Back on the bus we head down the mountains, passing farmland with little community complexes, many more waterfalls and roads along the now muddy Maipo river being repaired from rockslides and erosion, all the while listening to whacko-Canada lady interject stupid comments into conversations of which she isn’t a part. 

Finally we arrive at our next stop, Casa Chocolate, a bizarre fairy tale looking house that is home to a chocolate shop – where of course we have to buy chocolates and also taste the ice cream which Alvaro raves about.  When in Rome…or Maipo as the case may be. And no, we have no idea why the house is built in a fairy tale-type architecture.  Just that it supposedly was built with all recycled materials.  It’s a sweet – and cute – little stop and a nice way to spend a few minutes – and have a restroom break!

Our final stop of the day is in the little town of San Jose de Maipo where we will have our empanadas.  Interestingly enough, we are getting them from a food truck parked on the street outside of a food market.  Hey – whatever – we’re going with the flow.  Although the only thing to drink is water or juice.  No beer, no wine. Bummer.  But that is easily handled.  The empanadas take 15 mintues to make, because they are making them fresh, so we give Alvaro our order, then wander down the street, past the Plaza de Armas and cool architecture to the little grocery store – and voila – beer. 

Of course we aren’t sure we can drink it out in the open on the street – and Alvaro isn’t so sure either – so we compromise!  Instant koozie! Just use an empanada wrap.  We’re all good!  Now if only we could get our empanadas.  Somehow our orders got mixed up and our chicken empanada and Jamon empanada are given to another couple who don’t realize they got the wrong thing – and we end up with vegetarian ones.  Alvaro realizes his mistake – and quickly reorders ours – which come after another 10 minutes and are still wrong – but we aren’t complaining!  Regardless of the fillings, they are still hot and fresh and good.  It’s a little late for lunch, but we’ve basically just been snacking all day and aren’t full or stuffed, so not a problem.

The rest of the ride home goes well – and quietly, fortunately.  We wish all our fellow travelers well, telling the nice ladies traveling together (well one nice, one sorta not) that we’ll see them on the ship – and we are back at our apartment without a hitch.  Lovely day – whacko passengers notwithstanding. 

Later, we venture out for dinner, landing at La Ofelia Restobar, right around the corner from the apartment.  We are one of only 2 tables occupied on the outside terrace and since we are in no rush, we sort of hang out watching the goings on inside with the staff and the public walking by on the sidewalk. We figure out that this is a Gay bar/resto, and that pretty much we are in the LBGTQ area here.  (We sort of noticed that in the apartment building too.)  We get to chatting with the server – the guy they call to speak English to us! – and after a while, he tells us to be careful around here at night.  Now is ok, but late night is not good.  Ok – so our airport taxi guy was right!  But we have no worries, since we’re eating and then heading back to the apartment.

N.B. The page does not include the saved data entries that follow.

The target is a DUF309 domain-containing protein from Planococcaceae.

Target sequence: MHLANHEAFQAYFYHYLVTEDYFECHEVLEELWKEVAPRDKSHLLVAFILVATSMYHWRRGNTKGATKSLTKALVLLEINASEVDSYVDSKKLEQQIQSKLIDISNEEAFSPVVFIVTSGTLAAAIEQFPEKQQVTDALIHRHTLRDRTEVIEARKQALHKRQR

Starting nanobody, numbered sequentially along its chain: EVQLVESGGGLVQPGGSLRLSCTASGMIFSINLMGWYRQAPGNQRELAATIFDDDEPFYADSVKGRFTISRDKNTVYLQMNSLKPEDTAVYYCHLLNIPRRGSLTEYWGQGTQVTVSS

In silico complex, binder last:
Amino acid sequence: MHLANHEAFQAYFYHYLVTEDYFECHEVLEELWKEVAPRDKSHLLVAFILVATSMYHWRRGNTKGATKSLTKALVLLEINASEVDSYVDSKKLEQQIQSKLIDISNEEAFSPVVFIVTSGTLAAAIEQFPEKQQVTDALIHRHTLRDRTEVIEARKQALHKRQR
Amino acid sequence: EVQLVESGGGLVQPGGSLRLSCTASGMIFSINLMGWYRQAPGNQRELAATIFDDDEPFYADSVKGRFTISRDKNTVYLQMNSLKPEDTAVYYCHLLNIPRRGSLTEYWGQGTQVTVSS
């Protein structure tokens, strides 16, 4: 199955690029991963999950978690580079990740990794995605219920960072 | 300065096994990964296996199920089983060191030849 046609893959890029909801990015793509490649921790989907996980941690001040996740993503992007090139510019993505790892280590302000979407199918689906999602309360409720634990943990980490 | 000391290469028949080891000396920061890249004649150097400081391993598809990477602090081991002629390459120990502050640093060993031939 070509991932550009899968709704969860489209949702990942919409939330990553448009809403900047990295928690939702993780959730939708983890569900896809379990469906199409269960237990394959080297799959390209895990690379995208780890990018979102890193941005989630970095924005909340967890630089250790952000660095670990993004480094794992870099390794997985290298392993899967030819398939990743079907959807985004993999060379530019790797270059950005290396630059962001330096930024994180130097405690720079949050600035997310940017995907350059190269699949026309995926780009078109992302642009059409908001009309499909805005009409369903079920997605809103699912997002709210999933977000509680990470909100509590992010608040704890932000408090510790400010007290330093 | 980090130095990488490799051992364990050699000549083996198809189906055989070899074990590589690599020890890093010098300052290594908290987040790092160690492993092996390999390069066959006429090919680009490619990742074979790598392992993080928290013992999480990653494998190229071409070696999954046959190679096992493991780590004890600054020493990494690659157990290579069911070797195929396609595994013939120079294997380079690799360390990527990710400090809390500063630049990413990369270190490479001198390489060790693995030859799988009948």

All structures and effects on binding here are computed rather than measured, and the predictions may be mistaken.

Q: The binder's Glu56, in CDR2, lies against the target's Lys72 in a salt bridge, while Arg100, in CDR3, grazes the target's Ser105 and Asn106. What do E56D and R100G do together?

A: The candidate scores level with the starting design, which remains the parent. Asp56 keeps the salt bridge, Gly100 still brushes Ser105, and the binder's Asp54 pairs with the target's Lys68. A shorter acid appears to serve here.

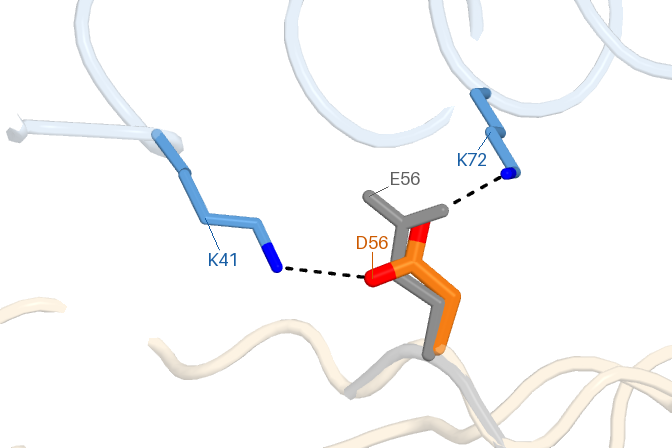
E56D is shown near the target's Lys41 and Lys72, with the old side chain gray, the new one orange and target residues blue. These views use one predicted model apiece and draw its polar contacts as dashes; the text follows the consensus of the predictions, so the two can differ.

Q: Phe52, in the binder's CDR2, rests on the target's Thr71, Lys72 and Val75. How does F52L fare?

And eat we do!  We order everything to share – excellent little Arepitas, which are miniature arepas stuffed with a yummy avocado crema, Tequenos, fried cheese wrapped in the best pastry dough! And an excellent main of Pollo ala Mostaza – a mustard/oil sauce that is amazing, served atop creamy mashed potatoes.  Awesome last night meal in Santiago!

Back at the apartment, we organize our bags then hit the balcony for our last nightcaps here in Santiago, staring out at the Andes as the lights of the city come alive around us.  Onto our first FlixBus ride and our Oosterdam home away from home tomorrow.